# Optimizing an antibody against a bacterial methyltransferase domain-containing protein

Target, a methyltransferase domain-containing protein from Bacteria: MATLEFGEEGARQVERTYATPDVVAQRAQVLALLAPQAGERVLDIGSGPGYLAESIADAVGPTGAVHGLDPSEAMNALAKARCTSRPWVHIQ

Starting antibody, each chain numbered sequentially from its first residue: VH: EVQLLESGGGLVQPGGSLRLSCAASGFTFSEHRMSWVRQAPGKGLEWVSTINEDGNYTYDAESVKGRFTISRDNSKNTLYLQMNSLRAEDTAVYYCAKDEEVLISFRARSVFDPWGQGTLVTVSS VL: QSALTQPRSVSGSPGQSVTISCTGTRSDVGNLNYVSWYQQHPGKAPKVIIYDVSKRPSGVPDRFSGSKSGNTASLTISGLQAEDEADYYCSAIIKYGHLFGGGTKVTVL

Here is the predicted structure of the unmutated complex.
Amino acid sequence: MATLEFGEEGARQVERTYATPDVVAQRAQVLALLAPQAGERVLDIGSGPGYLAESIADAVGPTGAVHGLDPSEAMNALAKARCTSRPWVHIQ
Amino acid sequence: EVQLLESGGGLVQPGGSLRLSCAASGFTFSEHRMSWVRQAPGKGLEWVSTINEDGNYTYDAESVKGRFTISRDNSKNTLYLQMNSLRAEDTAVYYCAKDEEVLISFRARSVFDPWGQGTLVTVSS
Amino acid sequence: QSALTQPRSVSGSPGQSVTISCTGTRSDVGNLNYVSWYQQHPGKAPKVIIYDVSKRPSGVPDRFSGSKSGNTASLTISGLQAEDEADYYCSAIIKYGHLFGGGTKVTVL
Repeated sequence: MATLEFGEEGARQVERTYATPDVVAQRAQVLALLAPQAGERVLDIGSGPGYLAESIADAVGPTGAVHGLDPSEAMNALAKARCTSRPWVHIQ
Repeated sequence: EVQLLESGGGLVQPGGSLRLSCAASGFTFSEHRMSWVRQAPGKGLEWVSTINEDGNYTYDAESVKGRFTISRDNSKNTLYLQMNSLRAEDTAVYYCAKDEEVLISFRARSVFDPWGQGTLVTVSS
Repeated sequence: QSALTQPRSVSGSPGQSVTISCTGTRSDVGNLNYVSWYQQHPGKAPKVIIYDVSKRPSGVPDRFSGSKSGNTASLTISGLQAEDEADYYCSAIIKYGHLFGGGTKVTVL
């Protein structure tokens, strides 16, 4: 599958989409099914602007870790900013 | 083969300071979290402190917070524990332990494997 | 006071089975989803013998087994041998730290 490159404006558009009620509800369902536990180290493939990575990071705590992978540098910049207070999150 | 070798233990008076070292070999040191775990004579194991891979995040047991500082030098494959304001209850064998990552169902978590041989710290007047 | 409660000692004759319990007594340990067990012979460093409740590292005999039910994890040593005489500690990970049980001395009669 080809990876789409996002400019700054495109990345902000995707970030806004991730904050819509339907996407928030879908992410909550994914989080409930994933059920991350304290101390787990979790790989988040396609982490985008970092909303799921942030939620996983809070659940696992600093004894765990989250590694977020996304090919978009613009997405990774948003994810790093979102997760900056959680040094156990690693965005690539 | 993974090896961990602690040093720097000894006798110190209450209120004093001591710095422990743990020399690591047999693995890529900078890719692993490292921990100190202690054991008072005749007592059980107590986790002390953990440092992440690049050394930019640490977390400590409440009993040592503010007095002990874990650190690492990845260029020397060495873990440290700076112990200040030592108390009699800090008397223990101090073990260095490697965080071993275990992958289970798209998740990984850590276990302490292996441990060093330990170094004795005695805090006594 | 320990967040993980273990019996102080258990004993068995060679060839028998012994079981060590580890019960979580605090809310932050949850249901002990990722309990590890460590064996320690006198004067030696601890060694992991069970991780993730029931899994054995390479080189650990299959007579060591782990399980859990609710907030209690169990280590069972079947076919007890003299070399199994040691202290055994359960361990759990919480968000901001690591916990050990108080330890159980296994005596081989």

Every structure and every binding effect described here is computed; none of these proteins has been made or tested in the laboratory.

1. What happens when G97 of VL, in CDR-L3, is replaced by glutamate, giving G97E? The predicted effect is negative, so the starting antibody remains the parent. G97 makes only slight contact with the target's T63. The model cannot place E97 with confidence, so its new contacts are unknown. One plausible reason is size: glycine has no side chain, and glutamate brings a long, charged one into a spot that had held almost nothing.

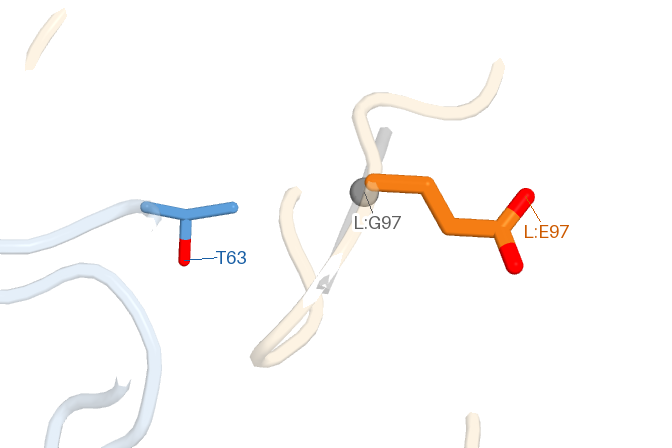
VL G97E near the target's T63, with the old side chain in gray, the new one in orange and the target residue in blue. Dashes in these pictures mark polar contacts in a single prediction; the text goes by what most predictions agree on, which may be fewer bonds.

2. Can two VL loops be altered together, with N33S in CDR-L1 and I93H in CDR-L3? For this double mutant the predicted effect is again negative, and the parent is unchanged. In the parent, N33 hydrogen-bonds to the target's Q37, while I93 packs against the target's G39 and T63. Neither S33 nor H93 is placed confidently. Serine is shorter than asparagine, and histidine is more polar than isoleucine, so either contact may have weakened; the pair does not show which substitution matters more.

════════════════

EXERCISE » Write the records out again in full, exactly, and skip every picture.

REPLY TO THE TASK »
# Optimizing an antibody against a bacterial methyltransferase domain-containing protein

Target, a methyltransferase domain-containing protein from Bacteria: MATLEFGEEGARQVERTYATPDVVAQRAQVLALLAPQAGERVLDIGSGPGYLAESIADAVGPTGAVHGLDPSEAMNALAKARCTSRPWVHIQ

Starting antibody, each chain numbered sequentially from its first residue: VH: EVQLLESGGGLVQPGGSLRLSCAASGFTFSEHRMSWVRQAPGKGLEWVSTINEDGNYTYDAESVKGRFTISRDNSKNTLYLQMNSLRAEDTAVYYCAKDEEVLISFRARSVFDPWGQGTLVTVSS VL: QSALTQPRSVSGSPGQSVTISCTGTRSDVGNLNYVSWYQQHPGKAPKVIIYDVSKRPSGVPDRFSGSKSGNTASLTISGLQAEDEADYYCSAIIKYGHLFGGGTKVTVL

Here is the predicted structure of the unmutated complex.
Amino acid sequence: MATLEFGEEGARQVERTYATPDVVAQRAQVLALLAPQAGERVLDIGSGPGYLAESIADAVGPTGAVHGLDPSEAMNALAKARCTSRPWVHIQ
Amino acid sequence: EVQLLESGGGLVQPGGSLRLSCAASGFTFSEHRMSWVRQAPGKGLEWVSTINEDGNYTYDAESVKGRFTISRDNSKNTLYLQMNSLRAEDTAVYYCAKDEEVLISFRARSVFDPWGQGTLVTVSS
Amino acid sequence: QSALTQPRSVSGSPGQSVTISCTGTRSDVGNLNYVSWYQQHPGKAPKVIIYDVSKRPSGVPDRFSGSKSGNTASLTISGLQAEDEADYYCSAIIKYGHLFGGGTKVTVL
Repeated sequence: MATLEFGEEGARQVERTYATPDVVAQRAQVLALLAPQAGERVLDIGSGPGYLAESIADAVGPTGAVHGLDPSEAMNALAKARCTSRPWVHIQ
Repeated sequence: EVQLLESGGGLVQPGGSLRLSCAASGFTFSEHRMSWVRQAPGKGLEWVSTINEDGNYTYDAESVKGRFTISRDNSKNTLYLQMNSLRAEDTAVYYCAKDEEVLISFRARSVFDPWGQGTLVTVSS
Repeated sequence: QSALTQPRSVSGSPGQSVTISCTGTRSDVGNLNYVSWYQQHPGKAPKVIIYDVSKRPSGVPDRFSGSKSGNTASLTISGLQAEDEADYYCSAIIKYGHLFGGGTKVTVL
């Protein structure tokens, strides 16, 4: 599958989409099914602007870790900013 | 083969300071979290402190917070524990332990494997 | 006071089975989803013998087994041998730290 490159404006558009009620509800369902536990180290493939990575990071705590992978540098910049207070999150 | 070798233990008076070292070999040191775990004579194991891979995040047991500082030098494959304001209850064998990552169902978590041989710290007047 | 409660000692004759319990007594340990067990012979460093409740590292005999039910994890040593005489500690990970049980001395009669 080809990876789409996002400019700054495109990345902000995707970030806004991730904050819509339907996407928030879908992410909550994914989080409930994933059920991350304290101390787990979790790989988040396609982490985008970092909303799921942030939620996983809070659940696992600093004894765990989250590694977020996304090919978009613009997405990774948003994810790093979102997760900056959680040094156990690693965005690539 | 993974090896961990602690040093720097000894006798110190209450209120004093001591710095422990743990020399690591047999693995890529900078890719692993490292921990100190202690054991008072005749007592059980107590986790002390953990440092992440690049050394930019640490977390400590409440009993040592503010007095002990874990650190690492990845260029020397060495873990440290700076112990200040030592108390009699800090008397223990101090073990260095490697965080071993275990992958289970798209998740990984850590276990302490292996441990060093330990170094004795005695805090006594 | 320990967040993980273990019996102080258990004993068995060679060839028998012994079981060590580890019960979580605090809310932050949850249901002990990722309990590890460590064996320690006198004067030696601890060694992991069970991780993730029931899994054995390479080189650990299959007579060591782990399980859990609710907030209690169990280590069972079947076919007890003299070399199994040691202290055994359960361990759990919480968000901001690591916990050990108080330890159980296994005596081989």

Every structure and every binding effect described here is computed; none of these proteins has been made or tested in the laboratory.

1. What happens when G97 of VL, in CDR-L3, is replaced by glutamate, giving G97E? The predicted effect is negative, so the starting antibody remains the parent. G97 makes only slight contact with the target's T63. The model cannot place E97 with confidence, so its new contacts are unknown. One plausible reason is size: glycine has no side chain, and glutamate brings a long, charged one into a spot that had held almost nothing.

VL G97E near the target's T63, with the old side chain in gray, the new one in orange and the target residue in blue. Dashes in these pictures mark polar contacts in a single prediction; the text goes by what most predictions agree on, which may be fewer bonds.

2. Can two VL loops be altered together, with N33S in CDR-L1 and I93H in CDR-L3? For this double mutant the predicted effect is again negative, and the parent is unchanged. In the parent, N33 hydrogen-bonds to the target's Q37, while I93 packs against the target's G39 and T63. Neither S33 nor H93 is placed confidently. Serine is shorter than asparagine, and histidine is more polar than isoleucine, so either contact may have weakened; the pair does not show which substitution matters more.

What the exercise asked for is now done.